[Dataset excerpts]
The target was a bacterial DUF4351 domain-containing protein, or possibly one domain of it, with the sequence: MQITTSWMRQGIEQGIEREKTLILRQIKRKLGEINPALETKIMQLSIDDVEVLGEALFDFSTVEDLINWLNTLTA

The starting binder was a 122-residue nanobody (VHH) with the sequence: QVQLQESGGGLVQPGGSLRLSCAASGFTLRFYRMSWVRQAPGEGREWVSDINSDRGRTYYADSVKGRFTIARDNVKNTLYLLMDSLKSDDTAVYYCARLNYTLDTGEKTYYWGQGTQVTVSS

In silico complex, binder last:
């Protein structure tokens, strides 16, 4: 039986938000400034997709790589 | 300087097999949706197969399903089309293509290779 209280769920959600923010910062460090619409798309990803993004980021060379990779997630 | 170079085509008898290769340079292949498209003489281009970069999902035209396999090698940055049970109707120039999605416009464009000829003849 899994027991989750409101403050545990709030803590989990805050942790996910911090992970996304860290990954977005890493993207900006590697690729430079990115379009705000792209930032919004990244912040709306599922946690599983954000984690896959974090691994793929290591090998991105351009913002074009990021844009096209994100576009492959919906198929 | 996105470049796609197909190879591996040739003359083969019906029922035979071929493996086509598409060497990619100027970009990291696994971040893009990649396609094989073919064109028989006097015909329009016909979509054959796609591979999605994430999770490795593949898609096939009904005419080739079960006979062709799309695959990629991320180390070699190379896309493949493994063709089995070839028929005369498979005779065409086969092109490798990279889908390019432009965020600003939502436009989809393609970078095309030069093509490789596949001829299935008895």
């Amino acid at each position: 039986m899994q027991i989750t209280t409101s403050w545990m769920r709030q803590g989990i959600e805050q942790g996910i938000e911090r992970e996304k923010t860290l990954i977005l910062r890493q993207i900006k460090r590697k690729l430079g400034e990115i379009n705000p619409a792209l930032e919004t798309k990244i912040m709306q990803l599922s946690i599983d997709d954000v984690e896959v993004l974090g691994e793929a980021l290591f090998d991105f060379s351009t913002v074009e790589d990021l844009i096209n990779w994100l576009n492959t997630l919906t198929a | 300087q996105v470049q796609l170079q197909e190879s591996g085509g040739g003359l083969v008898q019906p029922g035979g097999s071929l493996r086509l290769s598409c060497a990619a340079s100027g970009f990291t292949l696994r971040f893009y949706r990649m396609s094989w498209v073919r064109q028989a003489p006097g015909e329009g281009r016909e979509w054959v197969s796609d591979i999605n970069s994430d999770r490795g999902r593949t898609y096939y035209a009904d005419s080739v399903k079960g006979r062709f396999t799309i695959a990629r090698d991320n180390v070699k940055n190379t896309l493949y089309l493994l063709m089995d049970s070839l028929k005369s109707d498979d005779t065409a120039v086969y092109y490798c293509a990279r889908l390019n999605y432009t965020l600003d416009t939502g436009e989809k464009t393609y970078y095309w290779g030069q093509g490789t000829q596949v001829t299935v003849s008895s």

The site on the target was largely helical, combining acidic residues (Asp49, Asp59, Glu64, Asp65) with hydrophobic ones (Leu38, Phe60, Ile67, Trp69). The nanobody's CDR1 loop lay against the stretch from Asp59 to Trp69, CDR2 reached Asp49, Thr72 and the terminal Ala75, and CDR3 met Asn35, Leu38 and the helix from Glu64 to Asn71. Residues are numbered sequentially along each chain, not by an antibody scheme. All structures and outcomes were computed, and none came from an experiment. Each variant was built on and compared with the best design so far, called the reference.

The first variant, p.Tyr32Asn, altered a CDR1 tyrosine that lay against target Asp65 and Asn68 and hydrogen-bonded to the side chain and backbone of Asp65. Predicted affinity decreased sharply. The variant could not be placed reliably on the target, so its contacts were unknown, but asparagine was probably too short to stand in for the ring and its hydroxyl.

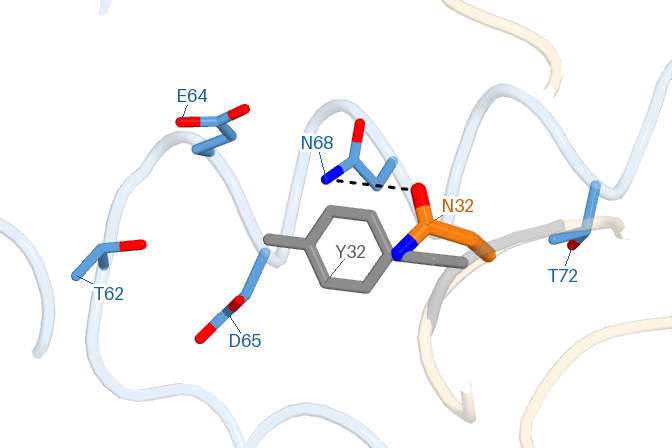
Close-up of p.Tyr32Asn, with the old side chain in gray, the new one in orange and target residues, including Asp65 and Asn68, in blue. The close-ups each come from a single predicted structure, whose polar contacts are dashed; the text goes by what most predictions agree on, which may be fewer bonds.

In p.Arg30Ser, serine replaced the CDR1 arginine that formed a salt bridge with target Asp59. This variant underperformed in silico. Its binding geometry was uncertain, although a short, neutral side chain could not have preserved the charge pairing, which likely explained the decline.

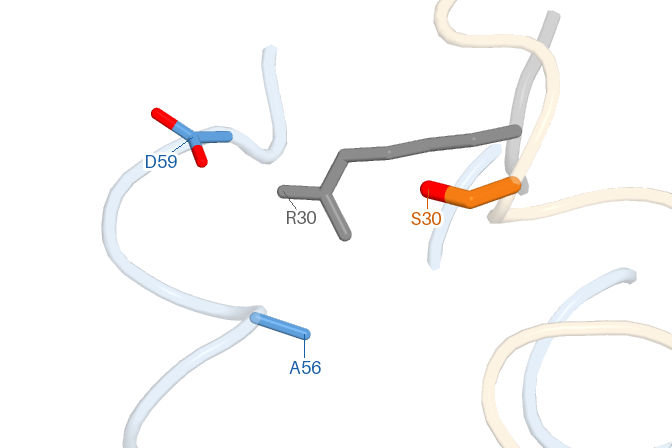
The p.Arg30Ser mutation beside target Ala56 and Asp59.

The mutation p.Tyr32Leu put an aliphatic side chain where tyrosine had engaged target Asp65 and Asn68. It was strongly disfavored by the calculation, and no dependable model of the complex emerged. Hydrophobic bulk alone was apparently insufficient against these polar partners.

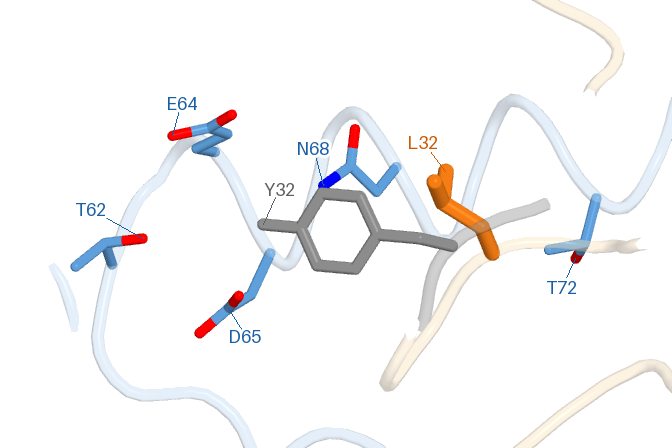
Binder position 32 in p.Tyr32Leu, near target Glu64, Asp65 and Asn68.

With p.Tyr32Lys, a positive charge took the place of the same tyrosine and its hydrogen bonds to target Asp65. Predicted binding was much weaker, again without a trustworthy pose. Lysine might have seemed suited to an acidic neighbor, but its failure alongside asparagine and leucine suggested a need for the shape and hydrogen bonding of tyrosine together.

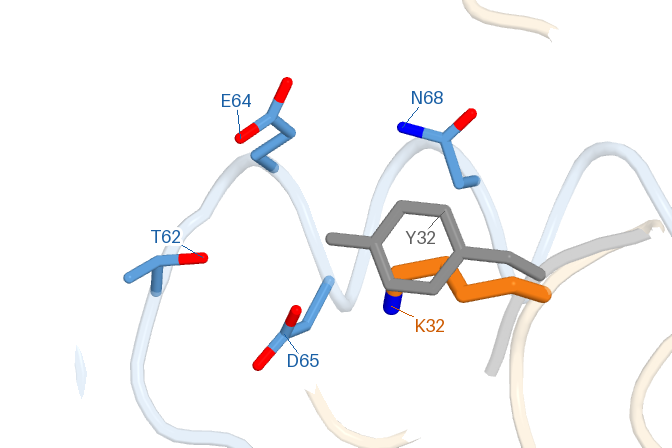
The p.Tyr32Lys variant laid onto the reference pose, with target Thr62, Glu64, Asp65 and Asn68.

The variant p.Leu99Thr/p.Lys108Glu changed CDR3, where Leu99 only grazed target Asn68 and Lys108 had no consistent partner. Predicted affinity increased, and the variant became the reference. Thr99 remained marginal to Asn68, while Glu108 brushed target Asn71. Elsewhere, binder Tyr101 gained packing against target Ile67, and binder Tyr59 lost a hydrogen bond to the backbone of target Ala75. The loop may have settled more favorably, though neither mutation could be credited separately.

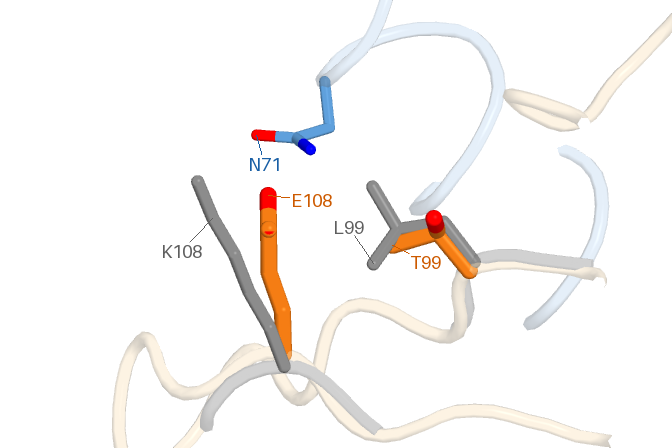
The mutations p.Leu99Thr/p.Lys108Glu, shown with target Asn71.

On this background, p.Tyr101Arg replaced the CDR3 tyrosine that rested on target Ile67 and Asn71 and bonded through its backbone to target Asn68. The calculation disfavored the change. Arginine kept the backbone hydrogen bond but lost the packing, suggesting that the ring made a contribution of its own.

**WHAT IS REQUIRED:**
The data above must be written out again without alteration, and the pictures in them must be excluded.

**SOLUTION TO THE PROBLEM:**
The target was a bacterial DUF4351 domain-containing protein, or possibly one domain of it, with the sequence: MQITTSWMRQGIEQGIEREKTLILRQIKRKLGEINPALETKIMQLSIDDVEVLGEALFDFSTVEDLINWLNTLTA

The starting binder was a 122-residue nanobody (VHH) with the sequence: QVQLQESGGGLVQPGGSLRLSCAASGFTLRFYRMSWVRQAPGEGREWVSDINSDRGRTYYADSVKGRFTIARDNVKNTLYLLMDSLKSDDTAVYYCARLNYTLDTGEKTYYWGQGTQVTVSS

In silico complex, binder last:
């Protein structure tokens, strides 16, 4: 039986938000400034997709790589 | 300087097999949706197969399903089309293509290779 209280769920959600923010910062460090619409798309990803993004980021060379990779997630 | 170079085509008898290769340079292949498209003489281009970069999902035209396999090698940055049970109707120039999605416009464009000829003849 899994027991989750409101403050545990709030803590989990805050942790996910911090992970996304860290990954977005890493993207900006590697690729430079990115379009705000792209930032919004990244912040709306599922946690599983954000984690896959974090691994793929290591090998991105351009913002074009990021844009096209994100576009492959919906198929 | 996105470049796609197909190879591996040739003359083969019906029922035979071929493996086509598409060497990619100027970009990291696994971040893009990649396609094989073919064109028989006097015909329009016909979509054959796609591979999605994430999770490795593949898609096939009904005419080739079960006979062709799309695959990629991320180390070699190379896309493949493994063709089995070839028929005369498979005779065409086969092109490798990279889908390019432009965020600003939502436009989809393609970078095309030069093509490789596949001829299935008895």
């Amino acid at each position: 039986m899994q027991i989750t209280t409101s403050w545990m769920r709030q803590g989990i959600e805050q942790g996910i938000e911090r992970e996304k923010t860290l990954i977005l910062r890493q993207i900006k460090r590697k690729l430079g400034e990115i379009n705000p619409a792209l930032e919004t798309k990244i912040m709306q990803l599922s946690i599983d997709d954000v984690e896959v993004l974090g691994e793929a980021l290591f090998d991105f060379s351009t913002v074009e790589d990021l844009i096209n990779w994100l576009n492959t997630l919906t198929a | 300087q996105v470049q796609l170079q197909e190879s591996g085509g040739g003359l083969v008898q019906p029922g035979g097999s071929l493996r086509l290769s598409c060497a990619a340079s100027g970009f990291t292949l696994r971040f893009y949706r990649m396609s094989w498209v073919r064109q028989a003489p006097g015909e329009g281009r016909e979509w054959v197969s796609d591979i999605n970069s994430d999770r490795g999902r593949t898609y096939y035209a009904d005419s080739v399903k079960g006979r062709f396999t799309i695959a990629r090698d991320n180390v070699k940055n190379t896309l493949y089309l493994l063709m089995d049970s070839l028929k005369s109707d498979d005779t065409a120039v086969y092109y490798c293509a990279r889908l390019n999605y432009t965020l600003d416009t939502g436009e989809k464009t393609y970078y095309w290779g030069q093509g490789t000829q596949v001829t299935v003849s008895s």

The site on the target was largely helical, combining acidic residues (Asp49, Asp59, Glu64, Asp65) with hydrophobic ones (Leu38, Phe60, Ile67, Trp69). The nanobody's CDR1 loop lay against the stretch from Asp59 to Trp69, CDR2 reached Asp49, Thr72 and the terminal Ala75, and CDR3 met Asn35, Leu38 and the helix from Glu64 to Asn71. Residues are numbered sequentially along each chain, not by an antibody scheme. All structures and outcomes were computed, and none came from an experiment. Each variant was built on and compared with the best design so far, called the reference.

The first variant, p.Tyr32Asn, altered a CDR1 tyrosine that lay against target Asp65 and Asn68 and hydrogen-bonded to the side chain and backbone of Asp65. Predicted affinity decreased sharply. The variant could not be placed reliably on the target, so its contacts were unknown, but asparagine was probably too short to stand in for the ring and its hydroxyl.

Close-up of p.Tyr32Asn, with the old side chain in gray, the new one in orange and target residues, including Asp65 and Asn68, in blue. The close-ups each come from a single predicted structure, whose polar contacts are dashed; the text goes by what most predictions agree on, which may be fewer bonds.

In p.Arg30Ser, serine replaced the CDR1 arginine that formed a salt bridge with target Asp59. This variant underperformed in silico. Its binding geometry was uncertain, although a short, neutral side chain could not have preserved the charge pairing, which likely explained the decline.

The p.Arg30Ser mutation beside target Ala56 and Asp59.

The mutation p.Tyr32Leu put an aliphatic side chain where tyrosine had engaged target Asp65 and Asn68. It was strongly disfavored by the calculation, and no dependable model of the complex emerged. Hydrophobic bulk alone was apparently insufficient against these polar partners.

Binder position 32 in p.Tyr32Leu, near target Glu64, Asp65 and Asn68.

With p.Tyr32Lys, a positive charge took the place of the same tyrosine and its hydrogen bonds to target Asp65. Predicted binding was much weaker, again without a trustworthy pose. Lysine might have seemed suited to an acidic neighbor, but its failure alongside asparagine and leucine suggested a need for the shape and hydrogen bonding of tyrosine together.

The p.Tyr32Lys variant laid onto the reference pose, with target Thr62, Glu64, Asp65 and Asn68.

The variant p.Leu99Thr/p.Lys108Glu changed CDR3, where Leu99 only grazed target Asn68 and Lys108 had no consistent partner. Predicted affinity increased, and the variant became the reference. Thr99 remained marginal to Asn68, while Glu108 brushed target Asn71. Elsewhere, binder Tyr101 gained packing against target Ile67, and binder Tyr59 lost a hydrogen bond to the backbone of target Ala75. The loop may have settled more favorably, though neither mutation could be credited separately.

The mutations p.Leu99Thr/p.Lys108Glu, shown with target Asn71.

On this background, p.Tyr101Arg replaced the CDR3 tyrosine that rested on target Ile67 and Asn71 and bonded through its backbone to target Asn68. The calculation disfavored the change. Arginine kept the backbone hydrogen bond but lost the packing, suggesting that the ring made a contribution of its own.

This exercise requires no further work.